Différences de fiscalité
Dans l’ancien, l’acheteur paie donc principalement l’ITP, avec un taux régional. Dans le neuf, il paie la TVA et l’AJD. C’est cette distinction qui doit structurer toute explication claire sur les frais d’acquisition en Espagne.
Différences de budget global
L’achat dans l’ancien peut séduire par sa disponibilité immédiate, son emplacement ou le charme du bien. Le neuf attire davantage les acquéreurs à la recherche de prestations modernes, d’un meilleur niveau énergétique ou d’un logement sans travaux immédiats. Dans les deux cas, il faut raisonner en coût global et non en seul prix affiché.
Cas pratique : budget à prévoir pour un achat immobilier en Espagne
Prenons un exemple simple pour visualiser l’enveloppe à prévoir. Pour un achat immobilier à 200 000 €, il faut non seulement tenir compte du prix du bien, mais aussi des taxes, des frais de notaire, du registre, de la gestion et, si nécessaire, des frais liés au financement. Idealista donne justement l’exemple d’un logement neuf à Orihuela Costa à 250 000 €, soit 25 000 € de TVA et 1 500 € d’AJD, soit un total de 26 500 € de taxes plus les autres annexes cités plus haut.
Dans l’ancien, le raisonnement est le même : le coût total dépendra surtout du taux d’ITP applicable dans la région où se situe le bien.
Bon à savoir avant d’acheter
Quel apport prévoir ?
En Espagne, le financement bancaire couvre souvent jusqu’à 70 % de la valeur du bien expertisée par la banque. Cela signifie que l’acquéreur doit généralement disposer d’un apport pour financer une partie du prix, mais aussi l’ensemble ou la majorité des frais d’acquisition.

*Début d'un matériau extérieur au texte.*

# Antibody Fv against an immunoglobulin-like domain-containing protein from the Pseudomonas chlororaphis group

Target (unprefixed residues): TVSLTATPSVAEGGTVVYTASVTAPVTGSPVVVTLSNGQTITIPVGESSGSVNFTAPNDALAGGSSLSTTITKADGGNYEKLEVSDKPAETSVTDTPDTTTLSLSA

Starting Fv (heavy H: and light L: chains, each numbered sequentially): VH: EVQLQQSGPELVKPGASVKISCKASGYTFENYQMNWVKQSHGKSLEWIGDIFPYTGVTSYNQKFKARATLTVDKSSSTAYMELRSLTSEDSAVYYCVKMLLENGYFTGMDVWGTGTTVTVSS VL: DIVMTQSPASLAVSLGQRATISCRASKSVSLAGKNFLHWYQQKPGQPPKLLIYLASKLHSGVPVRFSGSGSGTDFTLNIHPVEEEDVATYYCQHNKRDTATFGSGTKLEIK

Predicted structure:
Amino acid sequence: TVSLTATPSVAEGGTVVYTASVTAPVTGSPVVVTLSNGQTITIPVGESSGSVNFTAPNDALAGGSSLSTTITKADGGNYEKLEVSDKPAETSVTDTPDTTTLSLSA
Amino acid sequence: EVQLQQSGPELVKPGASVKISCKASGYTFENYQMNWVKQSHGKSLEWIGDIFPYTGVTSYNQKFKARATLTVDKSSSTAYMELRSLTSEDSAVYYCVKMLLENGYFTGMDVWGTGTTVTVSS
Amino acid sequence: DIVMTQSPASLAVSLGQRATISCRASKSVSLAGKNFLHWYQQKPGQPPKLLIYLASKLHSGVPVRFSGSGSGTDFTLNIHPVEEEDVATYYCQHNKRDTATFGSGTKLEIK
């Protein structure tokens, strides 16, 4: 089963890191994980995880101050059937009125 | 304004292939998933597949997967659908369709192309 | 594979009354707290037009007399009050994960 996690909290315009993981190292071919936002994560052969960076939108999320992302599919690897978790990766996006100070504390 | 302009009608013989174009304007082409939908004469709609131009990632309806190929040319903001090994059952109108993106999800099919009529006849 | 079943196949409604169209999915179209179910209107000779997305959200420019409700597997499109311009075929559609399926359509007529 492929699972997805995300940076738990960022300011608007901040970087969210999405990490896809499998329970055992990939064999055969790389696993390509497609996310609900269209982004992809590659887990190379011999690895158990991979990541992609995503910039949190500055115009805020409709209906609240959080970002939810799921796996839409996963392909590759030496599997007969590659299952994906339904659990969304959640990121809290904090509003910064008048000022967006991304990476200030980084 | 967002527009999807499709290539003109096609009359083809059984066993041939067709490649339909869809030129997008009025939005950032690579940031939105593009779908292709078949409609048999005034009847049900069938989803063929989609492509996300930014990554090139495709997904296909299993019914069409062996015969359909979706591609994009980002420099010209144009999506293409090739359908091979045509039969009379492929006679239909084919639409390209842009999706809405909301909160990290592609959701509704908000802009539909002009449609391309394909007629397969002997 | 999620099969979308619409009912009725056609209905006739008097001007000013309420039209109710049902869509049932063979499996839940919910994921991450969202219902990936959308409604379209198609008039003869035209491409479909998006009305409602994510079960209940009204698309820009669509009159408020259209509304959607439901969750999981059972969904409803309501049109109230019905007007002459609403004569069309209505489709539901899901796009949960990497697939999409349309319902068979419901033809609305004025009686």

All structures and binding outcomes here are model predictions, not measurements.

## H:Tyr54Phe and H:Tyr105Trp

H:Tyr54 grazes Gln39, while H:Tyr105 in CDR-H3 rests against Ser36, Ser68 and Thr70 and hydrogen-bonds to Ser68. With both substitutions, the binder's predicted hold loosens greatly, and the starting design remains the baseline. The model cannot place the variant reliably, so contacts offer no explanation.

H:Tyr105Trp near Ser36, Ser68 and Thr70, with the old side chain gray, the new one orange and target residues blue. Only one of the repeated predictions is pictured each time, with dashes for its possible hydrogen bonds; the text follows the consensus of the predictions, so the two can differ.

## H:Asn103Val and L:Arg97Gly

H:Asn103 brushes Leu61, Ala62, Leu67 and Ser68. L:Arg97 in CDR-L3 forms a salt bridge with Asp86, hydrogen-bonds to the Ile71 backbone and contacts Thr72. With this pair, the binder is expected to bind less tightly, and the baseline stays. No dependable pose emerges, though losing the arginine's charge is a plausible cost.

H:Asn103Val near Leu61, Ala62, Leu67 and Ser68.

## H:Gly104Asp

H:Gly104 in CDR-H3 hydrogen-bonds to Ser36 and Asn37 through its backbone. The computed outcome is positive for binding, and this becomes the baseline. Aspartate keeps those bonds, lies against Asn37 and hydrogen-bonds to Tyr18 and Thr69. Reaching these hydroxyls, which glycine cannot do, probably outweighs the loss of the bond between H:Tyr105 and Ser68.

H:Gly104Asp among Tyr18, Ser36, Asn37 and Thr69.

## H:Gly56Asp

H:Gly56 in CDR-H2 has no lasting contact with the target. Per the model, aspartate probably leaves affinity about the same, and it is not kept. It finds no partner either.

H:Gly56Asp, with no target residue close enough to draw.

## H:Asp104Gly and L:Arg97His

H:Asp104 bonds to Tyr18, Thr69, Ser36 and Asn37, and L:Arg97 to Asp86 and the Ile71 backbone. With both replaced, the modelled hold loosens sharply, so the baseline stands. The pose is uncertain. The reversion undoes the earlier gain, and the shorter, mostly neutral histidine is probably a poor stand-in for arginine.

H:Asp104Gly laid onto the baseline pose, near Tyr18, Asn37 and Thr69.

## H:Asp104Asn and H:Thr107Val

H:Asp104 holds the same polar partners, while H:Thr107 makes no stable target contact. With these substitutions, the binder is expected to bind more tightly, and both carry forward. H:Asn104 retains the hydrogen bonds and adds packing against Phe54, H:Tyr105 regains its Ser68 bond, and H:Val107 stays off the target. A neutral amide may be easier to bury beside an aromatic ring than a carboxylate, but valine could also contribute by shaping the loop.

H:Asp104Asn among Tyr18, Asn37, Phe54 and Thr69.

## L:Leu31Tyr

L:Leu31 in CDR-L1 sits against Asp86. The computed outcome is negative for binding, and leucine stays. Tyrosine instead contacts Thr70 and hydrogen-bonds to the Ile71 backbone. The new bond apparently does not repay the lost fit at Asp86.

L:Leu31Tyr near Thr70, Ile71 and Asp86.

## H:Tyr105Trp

C’est pourquoi il est souvent recommandé d’anticiper un apport global significatif avant de lancer son projet.
Conclusion
Les frais d’acquisition en Espagne ne se résument jamais au prix affiché du bien. Selon qu’il s’agisse d’un logement ancien ou neuf, l’acquéreur devra supporter soit l’ITP, soit la TVA et l’AJD, ainsi que les frais de notaire, de registre, de gestion et, le cas échéant, certains frais liés au prêt. Bien anticiper ces postes permet d’éviter les mauvaises surprises et de budgétiser son projet de manière réaliste.